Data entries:
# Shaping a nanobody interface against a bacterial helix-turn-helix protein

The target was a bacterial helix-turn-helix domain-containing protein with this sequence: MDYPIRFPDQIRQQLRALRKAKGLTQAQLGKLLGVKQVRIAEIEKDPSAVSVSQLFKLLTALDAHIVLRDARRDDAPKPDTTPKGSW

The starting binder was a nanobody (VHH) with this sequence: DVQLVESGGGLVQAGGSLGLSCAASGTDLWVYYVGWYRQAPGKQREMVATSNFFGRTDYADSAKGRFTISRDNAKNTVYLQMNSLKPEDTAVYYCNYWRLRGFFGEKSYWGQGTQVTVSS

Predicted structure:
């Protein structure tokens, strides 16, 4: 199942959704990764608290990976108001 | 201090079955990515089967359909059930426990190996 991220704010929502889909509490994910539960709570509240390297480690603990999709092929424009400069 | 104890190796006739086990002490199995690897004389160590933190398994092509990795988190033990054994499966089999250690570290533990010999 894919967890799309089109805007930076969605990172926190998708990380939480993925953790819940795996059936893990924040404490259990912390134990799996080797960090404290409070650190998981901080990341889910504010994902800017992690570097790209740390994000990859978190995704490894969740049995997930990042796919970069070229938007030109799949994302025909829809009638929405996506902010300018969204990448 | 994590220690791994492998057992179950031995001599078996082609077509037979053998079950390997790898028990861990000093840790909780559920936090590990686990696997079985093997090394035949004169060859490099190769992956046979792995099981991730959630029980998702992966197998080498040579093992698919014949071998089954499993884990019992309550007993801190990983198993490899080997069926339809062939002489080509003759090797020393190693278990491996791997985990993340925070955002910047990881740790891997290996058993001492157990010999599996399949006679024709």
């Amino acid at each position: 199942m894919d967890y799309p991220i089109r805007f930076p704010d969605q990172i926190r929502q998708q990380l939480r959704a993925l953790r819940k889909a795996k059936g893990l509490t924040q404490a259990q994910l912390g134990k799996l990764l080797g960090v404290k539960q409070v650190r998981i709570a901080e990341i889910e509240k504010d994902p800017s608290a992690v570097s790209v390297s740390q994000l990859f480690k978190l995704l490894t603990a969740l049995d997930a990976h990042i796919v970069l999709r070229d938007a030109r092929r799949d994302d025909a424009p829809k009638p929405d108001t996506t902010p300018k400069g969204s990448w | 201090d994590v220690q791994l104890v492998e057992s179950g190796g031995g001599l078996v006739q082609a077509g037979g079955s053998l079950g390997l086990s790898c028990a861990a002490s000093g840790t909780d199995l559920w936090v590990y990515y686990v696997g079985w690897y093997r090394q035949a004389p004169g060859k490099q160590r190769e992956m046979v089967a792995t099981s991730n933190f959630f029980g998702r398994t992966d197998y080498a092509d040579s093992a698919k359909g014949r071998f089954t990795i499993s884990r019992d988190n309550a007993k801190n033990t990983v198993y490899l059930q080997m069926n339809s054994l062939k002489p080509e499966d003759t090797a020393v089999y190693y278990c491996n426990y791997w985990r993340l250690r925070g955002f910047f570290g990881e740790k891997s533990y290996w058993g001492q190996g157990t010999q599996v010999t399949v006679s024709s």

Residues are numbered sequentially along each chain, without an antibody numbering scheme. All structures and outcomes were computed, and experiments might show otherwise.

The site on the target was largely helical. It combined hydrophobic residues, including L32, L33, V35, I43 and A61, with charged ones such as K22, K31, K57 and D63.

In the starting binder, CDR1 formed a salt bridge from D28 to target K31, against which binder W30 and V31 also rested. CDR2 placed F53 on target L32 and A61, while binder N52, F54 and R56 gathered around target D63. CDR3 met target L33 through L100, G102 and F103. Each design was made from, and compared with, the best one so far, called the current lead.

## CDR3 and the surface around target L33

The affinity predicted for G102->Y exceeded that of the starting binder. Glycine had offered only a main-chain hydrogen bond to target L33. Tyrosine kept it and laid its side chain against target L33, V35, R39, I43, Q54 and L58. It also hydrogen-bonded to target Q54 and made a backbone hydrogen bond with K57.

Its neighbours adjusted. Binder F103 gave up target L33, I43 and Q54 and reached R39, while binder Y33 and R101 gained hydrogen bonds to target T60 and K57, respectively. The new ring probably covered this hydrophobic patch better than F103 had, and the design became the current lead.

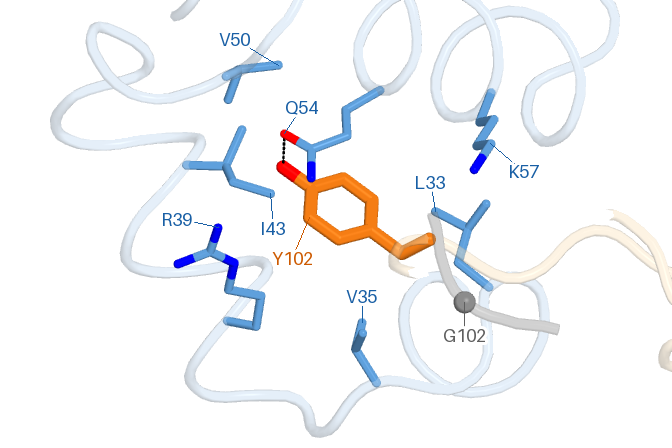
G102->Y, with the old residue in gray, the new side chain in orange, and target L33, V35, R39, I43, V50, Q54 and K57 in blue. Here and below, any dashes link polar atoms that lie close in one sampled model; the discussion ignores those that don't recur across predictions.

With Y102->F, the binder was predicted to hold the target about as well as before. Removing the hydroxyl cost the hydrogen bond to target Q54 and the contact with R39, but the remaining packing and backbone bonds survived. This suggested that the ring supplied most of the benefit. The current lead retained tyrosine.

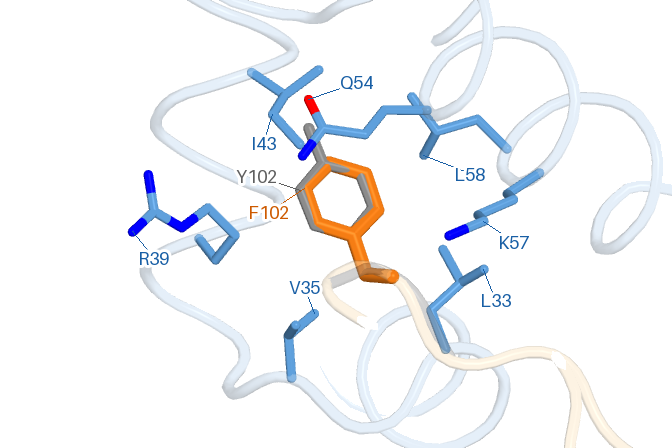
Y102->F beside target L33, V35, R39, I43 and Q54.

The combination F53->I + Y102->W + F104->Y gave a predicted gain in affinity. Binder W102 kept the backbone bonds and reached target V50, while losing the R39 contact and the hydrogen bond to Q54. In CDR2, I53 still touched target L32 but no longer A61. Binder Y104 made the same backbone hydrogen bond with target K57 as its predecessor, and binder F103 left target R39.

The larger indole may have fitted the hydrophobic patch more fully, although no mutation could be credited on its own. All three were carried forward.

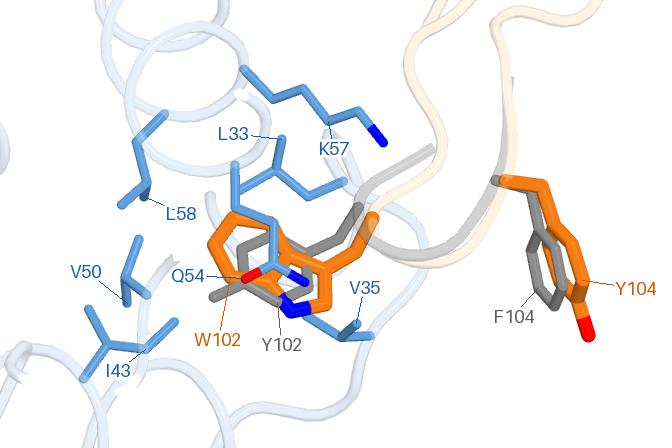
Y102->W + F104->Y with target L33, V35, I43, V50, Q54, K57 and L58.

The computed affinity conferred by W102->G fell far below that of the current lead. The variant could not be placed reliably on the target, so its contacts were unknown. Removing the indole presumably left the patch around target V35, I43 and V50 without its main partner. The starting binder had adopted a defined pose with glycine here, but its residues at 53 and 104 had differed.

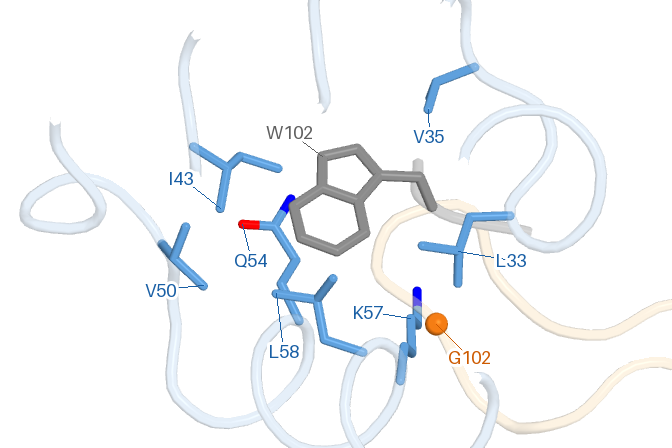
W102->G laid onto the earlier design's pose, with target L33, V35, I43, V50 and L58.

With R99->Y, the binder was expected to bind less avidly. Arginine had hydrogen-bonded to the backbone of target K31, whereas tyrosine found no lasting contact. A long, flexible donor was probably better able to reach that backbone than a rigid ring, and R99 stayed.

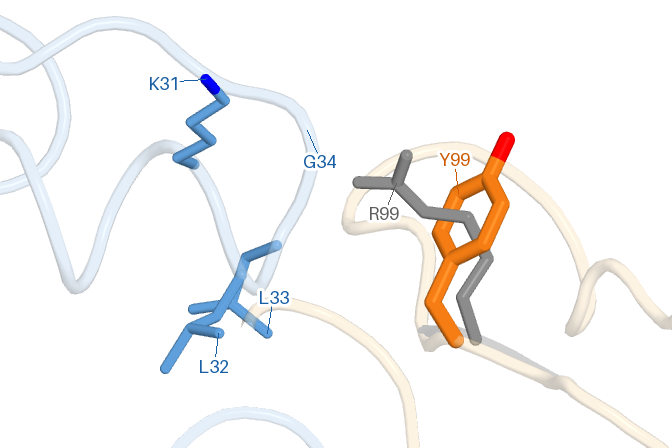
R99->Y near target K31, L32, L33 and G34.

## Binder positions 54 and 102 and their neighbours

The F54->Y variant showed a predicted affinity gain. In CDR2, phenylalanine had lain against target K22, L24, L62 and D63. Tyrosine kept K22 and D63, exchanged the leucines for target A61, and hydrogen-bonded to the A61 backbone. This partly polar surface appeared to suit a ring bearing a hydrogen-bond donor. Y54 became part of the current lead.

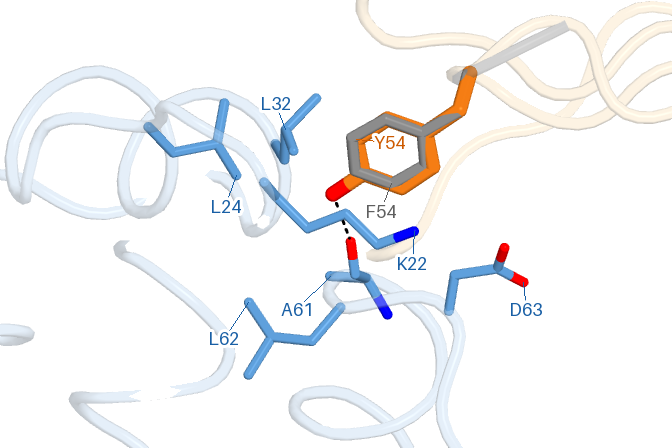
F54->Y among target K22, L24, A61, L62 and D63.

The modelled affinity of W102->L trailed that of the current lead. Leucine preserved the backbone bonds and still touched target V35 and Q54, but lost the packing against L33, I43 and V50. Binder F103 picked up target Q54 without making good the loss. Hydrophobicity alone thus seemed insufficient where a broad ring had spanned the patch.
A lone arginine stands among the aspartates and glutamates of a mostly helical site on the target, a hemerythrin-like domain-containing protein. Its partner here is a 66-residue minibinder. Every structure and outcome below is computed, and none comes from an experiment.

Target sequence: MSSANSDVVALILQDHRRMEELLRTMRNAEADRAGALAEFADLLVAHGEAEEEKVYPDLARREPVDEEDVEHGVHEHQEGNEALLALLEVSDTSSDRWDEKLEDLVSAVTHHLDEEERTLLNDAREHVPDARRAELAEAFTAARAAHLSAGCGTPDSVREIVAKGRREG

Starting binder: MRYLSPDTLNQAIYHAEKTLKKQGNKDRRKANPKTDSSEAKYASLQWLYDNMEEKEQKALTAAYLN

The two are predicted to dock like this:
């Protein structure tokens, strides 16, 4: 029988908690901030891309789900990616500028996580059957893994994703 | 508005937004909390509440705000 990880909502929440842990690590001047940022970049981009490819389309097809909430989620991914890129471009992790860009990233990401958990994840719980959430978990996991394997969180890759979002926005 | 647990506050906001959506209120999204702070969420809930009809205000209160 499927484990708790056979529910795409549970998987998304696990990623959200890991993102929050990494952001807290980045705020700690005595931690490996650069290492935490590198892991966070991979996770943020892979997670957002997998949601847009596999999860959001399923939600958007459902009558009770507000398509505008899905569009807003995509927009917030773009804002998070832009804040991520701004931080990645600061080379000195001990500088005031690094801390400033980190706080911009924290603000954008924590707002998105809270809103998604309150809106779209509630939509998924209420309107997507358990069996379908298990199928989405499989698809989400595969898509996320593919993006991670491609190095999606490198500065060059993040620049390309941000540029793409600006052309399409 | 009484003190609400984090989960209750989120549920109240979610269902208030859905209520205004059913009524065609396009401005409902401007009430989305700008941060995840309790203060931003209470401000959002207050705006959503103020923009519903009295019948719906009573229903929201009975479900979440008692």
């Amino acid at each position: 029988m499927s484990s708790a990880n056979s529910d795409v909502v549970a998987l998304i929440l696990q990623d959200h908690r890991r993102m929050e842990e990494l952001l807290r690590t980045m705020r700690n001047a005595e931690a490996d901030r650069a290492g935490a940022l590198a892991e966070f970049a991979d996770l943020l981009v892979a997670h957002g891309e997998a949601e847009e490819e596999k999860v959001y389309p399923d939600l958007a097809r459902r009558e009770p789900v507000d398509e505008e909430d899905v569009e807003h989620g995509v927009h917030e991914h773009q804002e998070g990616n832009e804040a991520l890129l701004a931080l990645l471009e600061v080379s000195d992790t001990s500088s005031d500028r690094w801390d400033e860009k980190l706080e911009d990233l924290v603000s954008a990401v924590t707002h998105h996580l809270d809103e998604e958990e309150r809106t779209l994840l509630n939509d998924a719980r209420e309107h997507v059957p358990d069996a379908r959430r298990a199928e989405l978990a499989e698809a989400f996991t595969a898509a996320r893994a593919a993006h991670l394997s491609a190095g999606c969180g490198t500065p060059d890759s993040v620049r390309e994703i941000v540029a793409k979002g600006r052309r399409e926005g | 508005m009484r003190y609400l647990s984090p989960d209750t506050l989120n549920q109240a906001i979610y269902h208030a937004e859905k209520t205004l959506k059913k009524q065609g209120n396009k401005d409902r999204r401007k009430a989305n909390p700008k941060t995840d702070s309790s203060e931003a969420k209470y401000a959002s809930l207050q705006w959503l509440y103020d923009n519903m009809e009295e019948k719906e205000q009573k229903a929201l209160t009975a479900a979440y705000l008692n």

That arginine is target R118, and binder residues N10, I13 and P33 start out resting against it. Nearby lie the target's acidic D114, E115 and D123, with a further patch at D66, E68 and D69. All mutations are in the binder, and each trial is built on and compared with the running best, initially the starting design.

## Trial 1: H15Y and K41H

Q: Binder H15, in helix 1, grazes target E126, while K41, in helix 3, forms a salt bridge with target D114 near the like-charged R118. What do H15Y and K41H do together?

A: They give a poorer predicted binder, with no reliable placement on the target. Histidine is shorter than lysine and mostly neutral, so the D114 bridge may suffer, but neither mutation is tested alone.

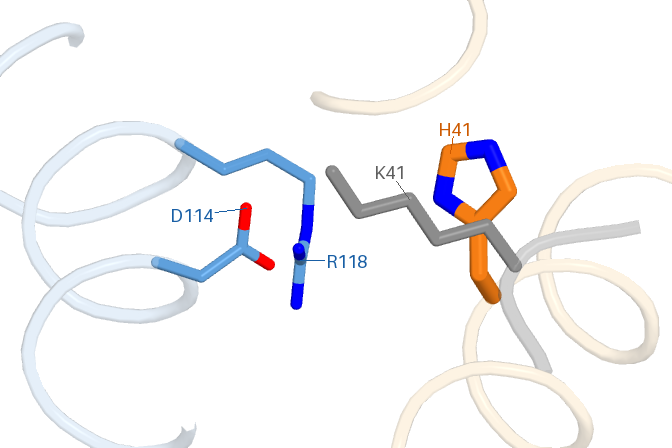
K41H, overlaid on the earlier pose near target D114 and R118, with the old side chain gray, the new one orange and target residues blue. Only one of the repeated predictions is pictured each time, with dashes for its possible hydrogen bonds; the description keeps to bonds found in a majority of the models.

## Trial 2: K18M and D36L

**Problem details:** Find the line with "With Y102->F, the" in the entries above. Set down exactly every line from it up to and including the line with "Y102->F beside target", images excluded.

**Answer space:**
With Y102->F, the binder was predicted to hold the target about as well as before. Removing the hydroxyl cost the hydrogen bond to target Q54 and the contact with R39, but the remaining packing and backbone bonds survived. This suggested that the ring supplied most of the benefit. The current lead retained tyrosine.

Y102->F beside target L33, V35, R39, I43 and Q54.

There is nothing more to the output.